### [EXERCISE AIM]
Across the entries that follow, count the lines with the string "against" and reply with that count alone.

Items listed in a dataset
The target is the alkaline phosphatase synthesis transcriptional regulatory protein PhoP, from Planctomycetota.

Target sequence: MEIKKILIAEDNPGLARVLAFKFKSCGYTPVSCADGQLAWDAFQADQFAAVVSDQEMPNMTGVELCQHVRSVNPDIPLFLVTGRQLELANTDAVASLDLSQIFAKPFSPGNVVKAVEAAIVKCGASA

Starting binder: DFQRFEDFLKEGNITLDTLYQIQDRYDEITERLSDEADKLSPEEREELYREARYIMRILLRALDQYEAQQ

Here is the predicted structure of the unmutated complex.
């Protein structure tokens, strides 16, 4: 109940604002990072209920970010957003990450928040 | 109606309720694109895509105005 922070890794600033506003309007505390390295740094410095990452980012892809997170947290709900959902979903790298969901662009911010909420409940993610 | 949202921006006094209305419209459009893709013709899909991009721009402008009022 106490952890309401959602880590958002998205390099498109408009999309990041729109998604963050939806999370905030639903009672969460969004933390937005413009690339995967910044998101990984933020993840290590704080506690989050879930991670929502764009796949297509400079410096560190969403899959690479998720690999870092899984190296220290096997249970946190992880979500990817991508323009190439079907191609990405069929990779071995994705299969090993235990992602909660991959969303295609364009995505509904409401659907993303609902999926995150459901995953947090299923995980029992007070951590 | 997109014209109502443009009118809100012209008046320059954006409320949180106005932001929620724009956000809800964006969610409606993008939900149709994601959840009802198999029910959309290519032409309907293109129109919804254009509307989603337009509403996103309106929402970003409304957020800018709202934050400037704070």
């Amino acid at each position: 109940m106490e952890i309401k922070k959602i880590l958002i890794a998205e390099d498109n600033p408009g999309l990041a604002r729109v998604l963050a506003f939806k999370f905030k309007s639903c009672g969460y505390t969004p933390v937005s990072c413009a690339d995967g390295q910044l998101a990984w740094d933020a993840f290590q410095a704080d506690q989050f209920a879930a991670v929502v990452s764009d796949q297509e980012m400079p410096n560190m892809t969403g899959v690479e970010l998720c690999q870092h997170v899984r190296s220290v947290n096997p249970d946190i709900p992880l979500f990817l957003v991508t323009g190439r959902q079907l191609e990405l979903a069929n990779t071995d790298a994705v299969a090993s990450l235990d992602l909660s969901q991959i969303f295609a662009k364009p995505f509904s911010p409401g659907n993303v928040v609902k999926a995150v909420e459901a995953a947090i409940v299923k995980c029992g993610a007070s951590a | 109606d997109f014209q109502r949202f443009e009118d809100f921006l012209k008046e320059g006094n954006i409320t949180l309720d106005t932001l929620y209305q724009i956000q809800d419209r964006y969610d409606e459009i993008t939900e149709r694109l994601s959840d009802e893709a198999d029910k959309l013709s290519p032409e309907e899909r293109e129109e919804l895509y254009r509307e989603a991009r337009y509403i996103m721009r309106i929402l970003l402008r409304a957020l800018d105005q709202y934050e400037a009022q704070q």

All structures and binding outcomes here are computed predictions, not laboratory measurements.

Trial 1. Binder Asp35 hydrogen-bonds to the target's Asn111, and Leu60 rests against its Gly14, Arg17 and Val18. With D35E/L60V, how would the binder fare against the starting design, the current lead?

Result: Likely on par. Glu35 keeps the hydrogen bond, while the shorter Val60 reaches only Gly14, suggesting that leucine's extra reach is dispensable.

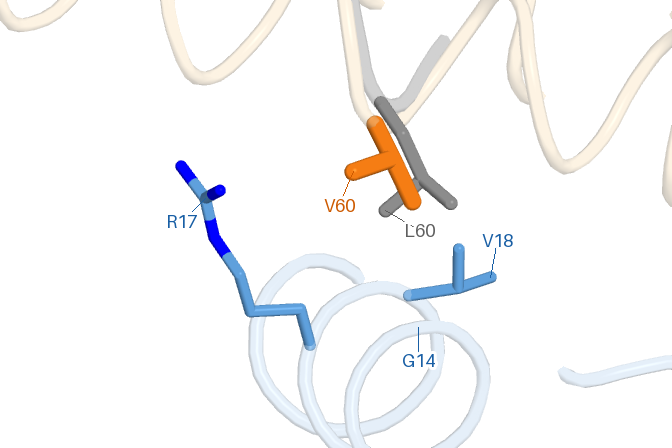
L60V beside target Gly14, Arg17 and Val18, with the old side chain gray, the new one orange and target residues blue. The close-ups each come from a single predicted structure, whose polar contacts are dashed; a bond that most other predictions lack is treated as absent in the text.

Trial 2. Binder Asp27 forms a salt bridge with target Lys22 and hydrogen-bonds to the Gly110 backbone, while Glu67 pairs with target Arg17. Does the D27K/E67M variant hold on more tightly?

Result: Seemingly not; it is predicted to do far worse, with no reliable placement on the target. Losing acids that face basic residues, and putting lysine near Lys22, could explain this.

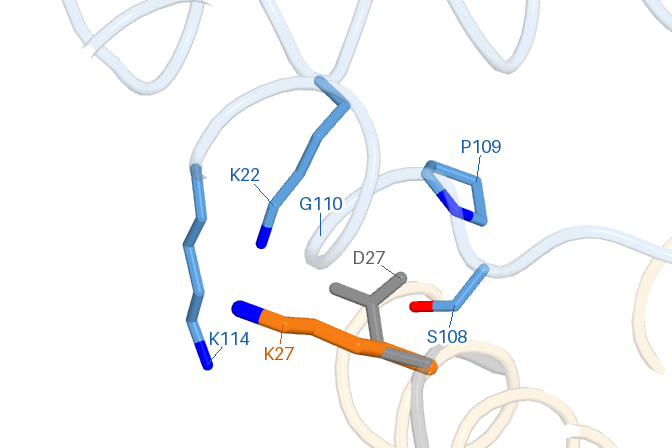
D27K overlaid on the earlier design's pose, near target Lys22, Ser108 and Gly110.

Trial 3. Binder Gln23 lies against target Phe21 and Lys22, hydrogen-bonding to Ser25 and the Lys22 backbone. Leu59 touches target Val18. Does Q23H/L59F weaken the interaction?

### [EXERCISE OUTPUT]
2